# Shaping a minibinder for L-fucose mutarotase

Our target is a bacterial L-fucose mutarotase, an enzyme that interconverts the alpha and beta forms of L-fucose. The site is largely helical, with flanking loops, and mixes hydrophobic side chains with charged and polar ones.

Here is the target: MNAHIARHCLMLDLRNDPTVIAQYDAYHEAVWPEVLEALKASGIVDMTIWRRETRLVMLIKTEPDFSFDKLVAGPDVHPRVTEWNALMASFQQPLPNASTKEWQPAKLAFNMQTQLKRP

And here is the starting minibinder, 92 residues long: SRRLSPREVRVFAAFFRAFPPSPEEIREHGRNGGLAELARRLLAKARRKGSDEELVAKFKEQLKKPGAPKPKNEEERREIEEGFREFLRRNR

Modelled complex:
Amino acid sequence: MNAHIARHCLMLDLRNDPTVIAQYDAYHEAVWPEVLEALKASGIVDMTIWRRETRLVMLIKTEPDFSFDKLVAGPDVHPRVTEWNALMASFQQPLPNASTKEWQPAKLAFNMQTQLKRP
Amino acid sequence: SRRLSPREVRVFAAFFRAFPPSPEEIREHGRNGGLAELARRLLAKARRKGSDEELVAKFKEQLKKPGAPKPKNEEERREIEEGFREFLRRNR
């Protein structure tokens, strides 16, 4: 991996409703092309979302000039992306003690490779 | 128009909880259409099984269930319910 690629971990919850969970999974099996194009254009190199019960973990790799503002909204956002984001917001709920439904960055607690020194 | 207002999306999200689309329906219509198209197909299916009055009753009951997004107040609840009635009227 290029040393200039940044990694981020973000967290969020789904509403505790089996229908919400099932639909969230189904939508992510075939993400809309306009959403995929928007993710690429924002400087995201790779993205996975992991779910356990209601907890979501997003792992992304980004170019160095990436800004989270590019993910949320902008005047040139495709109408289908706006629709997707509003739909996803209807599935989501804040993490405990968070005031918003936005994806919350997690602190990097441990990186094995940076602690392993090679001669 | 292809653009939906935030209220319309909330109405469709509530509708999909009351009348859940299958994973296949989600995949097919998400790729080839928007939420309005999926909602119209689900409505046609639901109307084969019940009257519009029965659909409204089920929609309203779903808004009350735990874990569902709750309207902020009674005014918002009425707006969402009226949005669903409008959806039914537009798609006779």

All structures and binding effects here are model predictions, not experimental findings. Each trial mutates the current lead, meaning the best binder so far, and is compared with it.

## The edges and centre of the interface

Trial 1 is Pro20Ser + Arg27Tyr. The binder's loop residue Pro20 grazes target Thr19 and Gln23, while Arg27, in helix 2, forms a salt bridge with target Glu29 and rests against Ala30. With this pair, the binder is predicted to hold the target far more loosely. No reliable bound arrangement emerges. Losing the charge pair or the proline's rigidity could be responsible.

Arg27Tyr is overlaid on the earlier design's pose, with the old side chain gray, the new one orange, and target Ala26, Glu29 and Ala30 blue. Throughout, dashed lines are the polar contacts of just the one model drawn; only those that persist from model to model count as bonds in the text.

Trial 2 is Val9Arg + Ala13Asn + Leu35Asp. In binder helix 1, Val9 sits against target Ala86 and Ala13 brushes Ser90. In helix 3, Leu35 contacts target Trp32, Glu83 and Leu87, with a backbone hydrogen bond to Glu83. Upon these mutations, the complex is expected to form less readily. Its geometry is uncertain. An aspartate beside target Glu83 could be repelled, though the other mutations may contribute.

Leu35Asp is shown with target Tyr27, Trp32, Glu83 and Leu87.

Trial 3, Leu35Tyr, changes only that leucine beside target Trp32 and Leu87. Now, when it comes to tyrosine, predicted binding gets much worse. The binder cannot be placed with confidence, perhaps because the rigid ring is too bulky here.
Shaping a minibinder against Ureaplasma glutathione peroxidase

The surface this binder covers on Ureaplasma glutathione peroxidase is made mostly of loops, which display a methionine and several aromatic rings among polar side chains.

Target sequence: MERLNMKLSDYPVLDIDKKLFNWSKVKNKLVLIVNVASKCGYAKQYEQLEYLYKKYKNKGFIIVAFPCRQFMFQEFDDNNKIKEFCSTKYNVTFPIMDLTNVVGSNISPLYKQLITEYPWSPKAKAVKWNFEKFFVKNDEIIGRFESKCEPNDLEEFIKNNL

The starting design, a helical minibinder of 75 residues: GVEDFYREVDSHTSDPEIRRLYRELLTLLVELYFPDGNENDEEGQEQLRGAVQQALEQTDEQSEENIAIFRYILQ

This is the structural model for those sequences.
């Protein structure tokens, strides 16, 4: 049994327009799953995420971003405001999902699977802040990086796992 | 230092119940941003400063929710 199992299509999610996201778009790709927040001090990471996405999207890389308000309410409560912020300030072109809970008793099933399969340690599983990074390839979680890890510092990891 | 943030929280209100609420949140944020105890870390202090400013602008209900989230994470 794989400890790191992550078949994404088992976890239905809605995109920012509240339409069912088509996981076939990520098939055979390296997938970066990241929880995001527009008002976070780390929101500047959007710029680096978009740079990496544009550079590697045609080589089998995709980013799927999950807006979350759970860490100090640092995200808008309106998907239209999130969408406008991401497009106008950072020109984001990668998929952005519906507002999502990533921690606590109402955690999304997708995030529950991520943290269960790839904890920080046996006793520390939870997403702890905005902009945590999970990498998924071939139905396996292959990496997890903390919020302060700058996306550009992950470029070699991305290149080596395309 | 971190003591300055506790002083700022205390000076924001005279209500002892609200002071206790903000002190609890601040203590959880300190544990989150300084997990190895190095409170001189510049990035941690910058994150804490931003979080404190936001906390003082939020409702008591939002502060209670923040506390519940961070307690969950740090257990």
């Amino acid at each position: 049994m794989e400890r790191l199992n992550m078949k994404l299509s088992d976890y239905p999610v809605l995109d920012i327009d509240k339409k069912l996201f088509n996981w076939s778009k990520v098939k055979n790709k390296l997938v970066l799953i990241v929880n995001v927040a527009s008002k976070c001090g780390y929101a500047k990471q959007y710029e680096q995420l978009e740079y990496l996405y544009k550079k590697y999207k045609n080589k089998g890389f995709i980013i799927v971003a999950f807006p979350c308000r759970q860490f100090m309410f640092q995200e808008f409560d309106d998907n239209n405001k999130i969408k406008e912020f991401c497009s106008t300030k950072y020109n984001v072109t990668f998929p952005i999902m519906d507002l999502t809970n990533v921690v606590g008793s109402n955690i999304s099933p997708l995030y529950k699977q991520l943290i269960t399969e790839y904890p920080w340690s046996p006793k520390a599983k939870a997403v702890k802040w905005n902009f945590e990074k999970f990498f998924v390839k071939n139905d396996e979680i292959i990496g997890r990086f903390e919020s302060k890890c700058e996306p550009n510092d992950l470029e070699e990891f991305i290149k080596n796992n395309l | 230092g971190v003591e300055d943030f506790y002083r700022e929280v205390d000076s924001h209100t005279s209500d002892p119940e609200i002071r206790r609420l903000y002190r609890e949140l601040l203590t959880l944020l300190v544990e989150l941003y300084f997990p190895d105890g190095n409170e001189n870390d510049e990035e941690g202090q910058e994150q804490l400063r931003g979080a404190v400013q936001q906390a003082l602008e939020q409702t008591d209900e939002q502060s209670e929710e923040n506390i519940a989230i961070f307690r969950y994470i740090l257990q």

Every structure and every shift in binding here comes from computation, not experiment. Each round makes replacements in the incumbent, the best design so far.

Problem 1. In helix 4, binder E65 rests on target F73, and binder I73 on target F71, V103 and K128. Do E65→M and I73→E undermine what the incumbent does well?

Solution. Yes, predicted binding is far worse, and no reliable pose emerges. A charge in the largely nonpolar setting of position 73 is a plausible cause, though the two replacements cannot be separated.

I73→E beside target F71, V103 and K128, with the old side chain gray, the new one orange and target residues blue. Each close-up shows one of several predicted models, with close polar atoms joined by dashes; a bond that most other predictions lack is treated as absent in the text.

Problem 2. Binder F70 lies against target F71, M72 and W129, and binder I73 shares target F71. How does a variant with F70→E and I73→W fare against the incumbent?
━━━
= Exercise requirements =
Find the lines above that contain the word "cannot" and collect them.

= Answer to this exercise =
Trial 3, Leu35Tyr, changes only that leucine beside target Trp32 and Leu87. Now, when it comes to tyrosine, predicted binding gets much worse. The binder cannot be placed with confidence, perhaps because the rigid ring is too bulky here.
Solution. Yes, predicted binding is far worse, and no reliable pose emerges. A charge in the largely nonpolar setting of position 73 is a plausible cause, though the two replacements cannot be separated.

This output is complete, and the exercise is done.